I'm not sure that it should be Concourse's job to decide when remote logs should be reaped. Once we've passed the data on, it's the other system's job to implement its own retention policy, according to whatever criteria happen to make sense... We may also not want to force log deletion just because a pipeline has been deleted - maybe those logs are still useful for analytics

That's a really good point, I hadn't considered that! Do you think there's value in Concourse letting the external system know "by the way, this pipeline no longer exists, so you may want to delete the build events", and the system can choose to delete the events or not?

EDIT: I think if you want to keep the build events around, it probably makes sense to archive the pipeline rather than delete it (in which case we wouldn't try to delete the build events in the first place). It probably doesn't always make sense to enable the "build log reaper" - but that's opt-in, anyway.

How should Concourse be expected to authenticate itself to a remote log store, given that not all users should see all logs, and remote systems have their own idea of how access control works? (That's still the case for the current proposal as well, since a given EventStore would have to implement that logic in some fashion.)

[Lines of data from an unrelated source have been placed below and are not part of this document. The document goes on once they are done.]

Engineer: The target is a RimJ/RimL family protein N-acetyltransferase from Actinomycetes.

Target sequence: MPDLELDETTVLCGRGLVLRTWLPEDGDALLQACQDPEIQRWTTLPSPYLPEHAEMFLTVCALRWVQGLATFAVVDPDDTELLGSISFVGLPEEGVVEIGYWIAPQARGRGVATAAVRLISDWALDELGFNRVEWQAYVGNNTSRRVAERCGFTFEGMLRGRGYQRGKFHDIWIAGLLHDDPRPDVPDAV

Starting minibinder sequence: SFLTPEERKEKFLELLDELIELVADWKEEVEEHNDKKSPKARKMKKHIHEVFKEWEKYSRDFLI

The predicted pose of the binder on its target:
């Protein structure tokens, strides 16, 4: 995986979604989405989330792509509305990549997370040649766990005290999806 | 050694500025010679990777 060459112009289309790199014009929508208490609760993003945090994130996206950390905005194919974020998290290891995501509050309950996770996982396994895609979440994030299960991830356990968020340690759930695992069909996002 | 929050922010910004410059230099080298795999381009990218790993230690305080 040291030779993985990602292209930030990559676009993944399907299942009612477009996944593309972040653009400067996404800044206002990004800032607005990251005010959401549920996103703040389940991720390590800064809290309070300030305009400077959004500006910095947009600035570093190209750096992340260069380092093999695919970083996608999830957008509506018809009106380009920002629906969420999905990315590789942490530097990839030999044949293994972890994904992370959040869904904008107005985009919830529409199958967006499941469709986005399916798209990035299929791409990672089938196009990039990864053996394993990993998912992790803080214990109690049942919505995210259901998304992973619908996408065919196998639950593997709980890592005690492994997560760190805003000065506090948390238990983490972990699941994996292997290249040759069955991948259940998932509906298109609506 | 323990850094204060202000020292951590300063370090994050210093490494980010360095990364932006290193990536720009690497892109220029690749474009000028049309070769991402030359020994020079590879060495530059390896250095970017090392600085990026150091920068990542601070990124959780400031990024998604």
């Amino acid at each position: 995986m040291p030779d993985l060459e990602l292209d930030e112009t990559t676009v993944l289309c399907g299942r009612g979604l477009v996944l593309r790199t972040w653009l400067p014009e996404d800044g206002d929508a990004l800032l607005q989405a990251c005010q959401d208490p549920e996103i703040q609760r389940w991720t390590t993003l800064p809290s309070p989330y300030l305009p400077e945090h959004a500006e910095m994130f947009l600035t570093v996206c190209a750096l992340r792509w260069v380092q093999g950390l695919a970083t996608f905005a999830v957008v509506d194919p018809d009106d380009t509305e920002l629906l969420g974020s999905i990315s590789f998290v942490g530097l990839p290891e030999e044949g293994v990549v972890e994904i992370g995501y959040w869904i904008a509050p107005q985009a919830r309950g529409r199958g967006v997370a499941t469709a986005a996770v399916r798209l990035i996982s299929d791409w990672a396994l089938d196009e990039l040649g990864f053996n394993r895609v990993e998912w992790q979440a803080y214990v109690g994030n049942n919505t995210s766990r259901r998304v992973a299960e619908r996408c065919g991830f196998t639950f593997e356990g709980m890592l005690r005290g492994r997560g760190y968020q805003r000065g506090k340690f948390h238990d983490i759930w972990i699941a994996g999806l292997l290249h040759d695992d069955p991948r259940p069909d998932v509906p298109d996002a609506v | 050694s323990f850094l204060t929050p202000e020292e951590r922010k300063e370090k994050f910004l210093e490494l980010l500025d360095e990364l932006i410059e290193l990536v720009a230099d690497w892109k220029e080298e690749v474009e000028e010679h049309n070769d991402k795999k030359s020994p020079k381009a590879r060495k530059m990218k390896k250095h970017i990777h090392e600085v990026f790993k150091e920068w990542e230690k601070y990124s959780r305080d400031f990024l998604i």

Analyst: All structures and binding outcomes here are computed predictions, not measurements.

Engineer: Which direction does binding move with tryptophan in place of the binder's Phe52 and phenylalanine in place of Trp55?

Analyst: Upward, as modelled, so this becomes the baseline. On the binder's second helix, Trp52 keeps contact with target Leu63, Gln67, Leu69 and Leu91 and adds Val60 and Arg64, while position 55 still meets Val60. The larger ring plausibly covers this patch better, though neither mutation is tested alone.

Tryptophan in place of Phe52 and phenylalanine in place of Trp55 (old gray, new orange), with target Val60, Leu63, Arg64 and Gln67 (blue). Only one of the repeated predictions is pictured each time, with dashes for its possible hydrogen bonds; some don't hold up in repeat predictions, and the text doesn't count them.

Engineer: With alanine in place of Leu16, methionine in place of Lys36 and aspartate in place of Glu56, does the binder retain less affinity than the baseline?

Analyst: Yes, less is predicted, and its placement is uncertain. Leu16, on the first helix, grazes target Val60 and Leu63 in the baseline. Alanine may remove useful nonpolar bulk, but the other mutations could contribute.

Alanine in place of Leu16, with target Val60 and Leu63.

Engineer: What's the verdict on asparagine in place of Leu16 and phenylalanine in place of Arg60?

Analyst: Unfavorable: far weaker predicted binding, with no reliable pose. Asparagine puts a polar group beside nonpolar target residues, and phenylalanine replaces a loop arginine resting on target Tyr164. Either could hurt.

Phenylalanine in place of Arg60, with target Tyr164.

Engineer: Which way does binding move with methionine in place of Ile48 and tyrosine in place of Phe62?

I'm not 100% sure of what types of access control remote systems have, so maybe you could speak more to that. I kind of envisioned it as working like it does currently with Postgres: the ATC is provided credentials that would grant access to all build events, and Concourse implements handles user access controls by team at the API. So, EventStore implementations assume they're able to access build events for any build with the credentials they're configured with, and it's up to Concourse not to serve build events to users who aren't able to access them.